*What you have to do*.
Your response should contain exactly the lines running from the one with "I87Q and Q91V swapped" to the end of the data below, both included, and no pictures.

*Records contained in a dataset*.
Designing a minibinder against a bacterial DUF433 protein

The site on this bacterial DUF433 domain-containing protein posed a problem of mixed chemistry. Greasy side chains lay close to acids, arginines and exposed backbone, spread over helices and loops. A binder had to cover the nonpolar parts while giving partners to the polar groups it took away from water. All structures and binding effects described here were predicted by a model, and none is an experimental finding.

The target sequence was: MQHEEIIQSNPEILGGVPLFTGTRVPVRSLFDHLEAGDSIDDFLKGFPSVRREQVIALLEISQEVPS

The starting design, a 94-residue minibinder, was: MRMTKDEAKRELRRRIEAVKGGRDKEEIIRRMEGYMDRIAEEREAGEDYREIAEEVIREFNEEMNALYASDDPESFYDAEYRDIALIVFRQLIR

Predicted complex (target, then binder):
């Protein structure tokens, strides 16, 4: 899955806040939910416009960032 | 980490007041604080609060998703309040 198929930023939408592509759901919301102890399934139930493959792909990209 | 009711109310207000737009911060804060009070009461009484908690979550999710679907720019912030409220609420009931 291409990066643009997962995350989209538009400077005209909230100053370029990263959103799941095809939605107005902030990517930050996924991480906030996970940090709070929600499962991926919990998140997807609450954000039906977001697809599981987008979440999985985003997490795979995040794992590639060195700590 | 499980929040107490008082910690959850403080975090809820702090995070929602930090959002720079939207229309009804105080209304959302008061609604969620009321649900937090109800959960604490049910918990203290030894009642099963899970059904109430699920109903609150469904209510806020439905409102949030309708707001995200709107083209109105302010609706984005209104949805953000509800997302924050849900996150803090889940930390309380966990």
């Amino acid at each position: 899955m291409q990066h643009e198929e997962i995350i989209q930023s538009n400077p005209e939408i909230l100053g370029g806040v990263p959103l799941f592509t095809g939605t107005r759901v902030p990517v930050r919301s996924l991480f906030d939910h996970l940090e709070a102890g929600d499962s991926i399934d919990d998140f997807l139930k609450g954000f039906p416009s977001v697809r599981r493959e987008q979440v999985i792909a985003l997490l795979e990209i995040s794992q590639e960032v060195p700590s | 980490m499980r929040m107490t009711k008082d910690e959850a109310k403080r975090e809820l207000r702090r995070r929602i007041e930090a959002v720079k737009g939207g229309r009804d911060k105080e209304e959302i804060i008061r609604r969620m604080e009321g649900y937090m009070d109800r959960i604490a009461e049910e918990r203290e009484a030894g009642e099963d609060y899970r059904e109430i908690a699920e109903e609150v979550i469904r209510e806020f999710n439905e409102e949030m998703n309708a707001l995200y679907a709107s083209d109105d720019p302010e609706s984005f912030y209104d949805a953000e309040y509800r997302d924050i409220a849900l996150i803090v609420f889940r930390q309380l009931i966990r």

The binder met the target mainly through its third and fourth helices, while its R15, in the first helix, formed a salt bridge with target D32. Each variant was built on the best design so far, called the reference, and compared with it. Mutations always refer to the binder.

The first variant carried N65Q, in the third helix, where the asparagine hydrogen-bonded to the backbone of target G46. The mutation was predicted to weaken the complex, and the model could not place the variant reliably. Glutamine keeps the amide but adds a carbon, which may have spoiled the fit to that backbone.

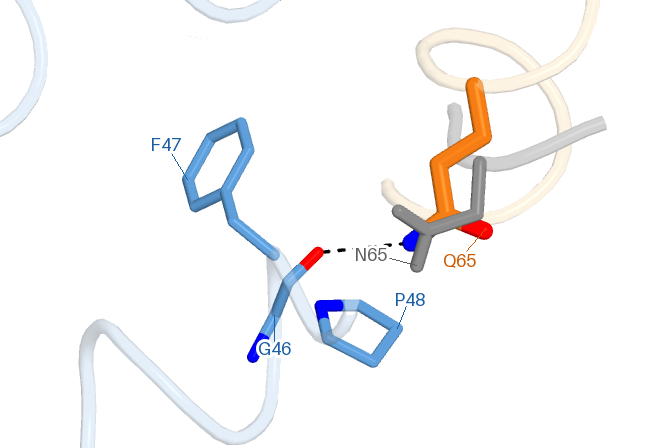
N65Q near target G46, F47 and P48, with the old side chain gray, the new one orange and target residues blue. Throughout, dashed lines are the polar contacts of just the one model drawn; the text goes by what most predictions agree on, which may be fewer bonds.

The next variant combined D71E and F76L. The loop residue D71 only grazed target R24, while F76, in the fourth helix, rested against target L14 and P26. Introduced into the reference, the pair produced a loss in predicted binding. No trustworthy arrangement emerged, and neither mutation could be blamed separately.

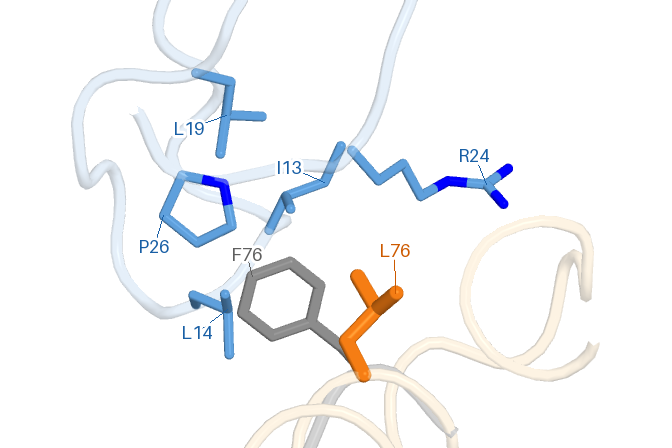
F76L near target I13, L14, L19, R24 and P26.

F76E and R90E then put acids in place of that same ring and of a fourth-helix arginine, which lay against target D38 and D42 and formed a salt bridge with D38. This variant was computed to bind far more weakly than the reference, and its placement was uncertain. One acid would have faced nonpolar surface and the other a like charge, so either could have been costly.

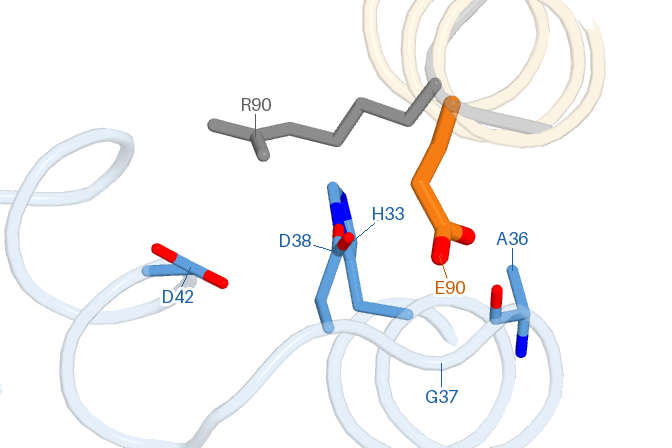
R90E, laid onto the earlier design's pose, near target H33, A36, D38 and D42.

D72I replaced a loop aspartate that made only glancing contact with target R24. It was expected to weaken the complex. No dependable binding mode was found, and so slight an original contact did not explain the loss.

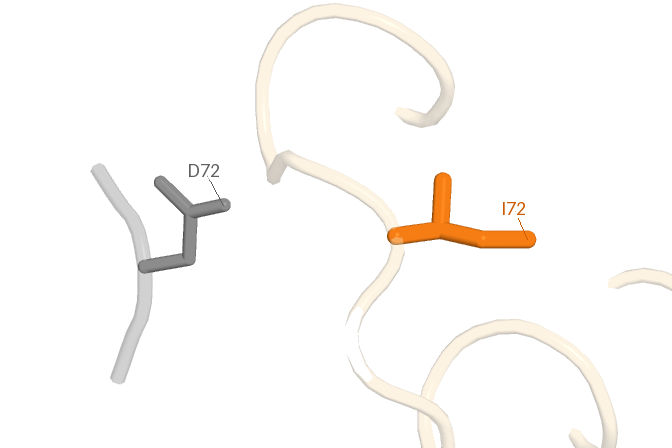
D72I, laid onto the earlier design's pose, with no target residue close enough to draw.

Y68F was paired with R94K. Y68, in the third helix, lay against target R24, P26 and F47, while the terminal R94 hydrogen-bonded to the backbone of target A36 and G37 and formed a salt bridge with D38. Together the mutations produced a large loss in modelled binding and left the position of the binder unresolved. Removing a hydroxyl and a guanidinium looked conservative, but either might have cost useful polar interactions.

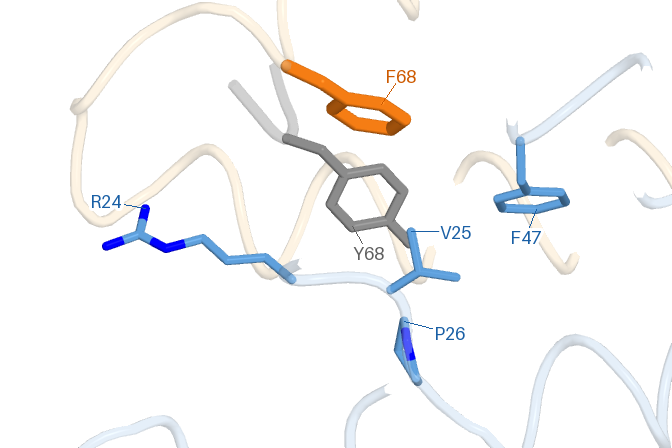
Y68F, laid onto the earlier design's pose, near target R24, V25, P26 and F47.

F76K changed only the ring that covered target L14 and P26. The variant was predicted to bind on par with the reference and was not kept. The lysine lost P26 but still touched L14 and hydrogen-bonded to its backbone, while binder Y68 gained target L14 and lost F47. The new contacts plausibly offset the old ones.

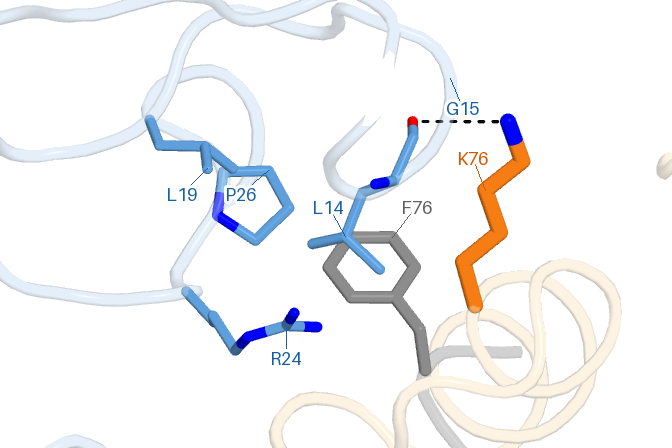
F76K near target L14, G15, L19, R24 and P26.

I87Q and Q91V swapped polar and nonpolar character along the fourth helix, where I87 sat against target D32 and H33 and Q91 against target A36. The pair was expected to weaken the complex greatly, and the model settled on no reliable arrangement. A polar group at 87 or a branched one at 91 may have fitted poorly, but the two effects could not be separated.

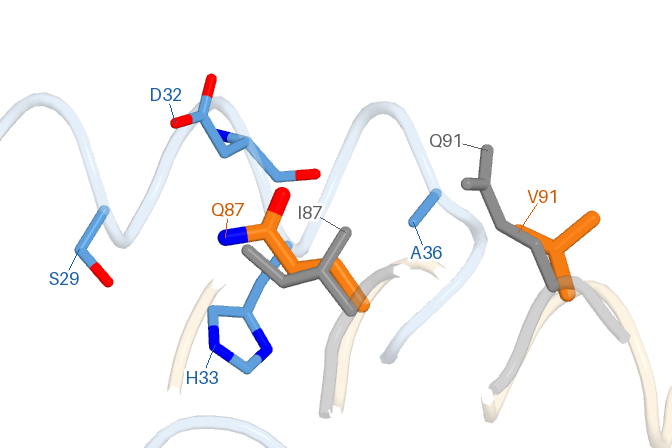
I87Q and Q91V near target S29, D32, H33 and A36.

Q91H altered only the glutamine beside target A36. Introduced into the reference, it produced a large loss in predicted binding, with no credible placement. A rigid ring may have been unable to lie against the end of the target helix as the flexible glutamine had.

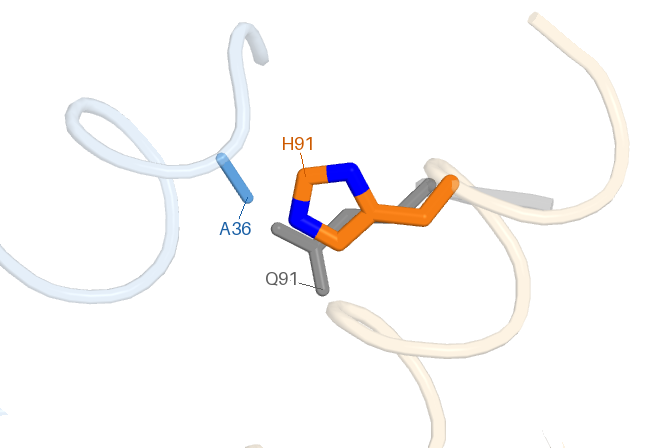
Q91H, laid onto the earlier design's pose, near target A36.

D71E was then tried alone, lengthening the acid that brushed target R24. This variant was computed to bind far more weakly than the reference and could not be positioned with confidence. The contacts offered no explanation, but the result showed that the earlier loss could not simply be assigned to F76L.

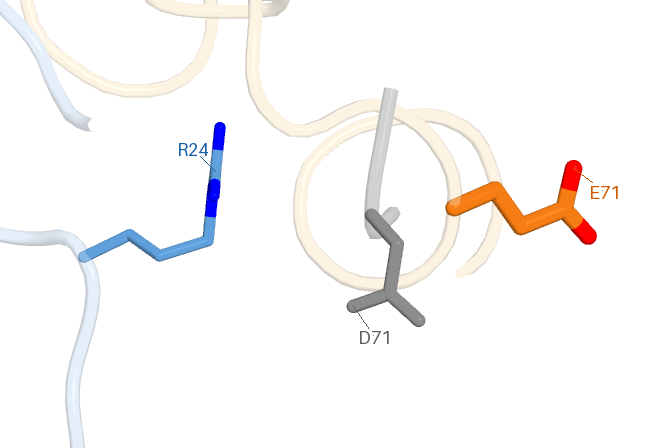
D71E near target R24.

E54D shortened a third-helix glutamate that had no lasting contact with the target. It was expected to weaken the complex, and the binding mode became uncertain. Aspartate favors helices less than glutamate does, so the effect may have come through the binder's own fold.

*Result of the exercise*.
I87Q and Q91V swapped polar and nonpolar character along the fourth helix, where I87 sat against target D32 and H33 and Q91 against target A36. The pair was expected to weaken the complex greatly, and the model settled on no reliable arrangement. A polar group at 87 or a branched one at 91 may have fitted poorly, but the two effects could not be separated.

I87Q and Q91V near target S29, D32, H33 and A36.

Q91H altered only the glutamine beside target A36. Introduced into the reference, it produced a large loss in predicted binding, with no credible placement. A rigid ring may have been unable to lie against the end of the target helix as the flexible glutamine had.

Q91H, laid onto the earlier design's pose, near target A36.

D71E was then tried alone, lengthening the acid that brushed target R24. This variant was computed to bind far more weakly than the reference and could not be positioned with confidence. The contacts offered no explanation, but the result showed that the earlier loss could not simply be assigned to F76L.

D71E near target R24.

E54D shortened a third-helix glutamate that had no lasting contact with the target. It was expected to weaken the complex, and the binding mode became uncertain. Aspartate favors helices less than glutamate does, so the effect may have come through the binder's own fold.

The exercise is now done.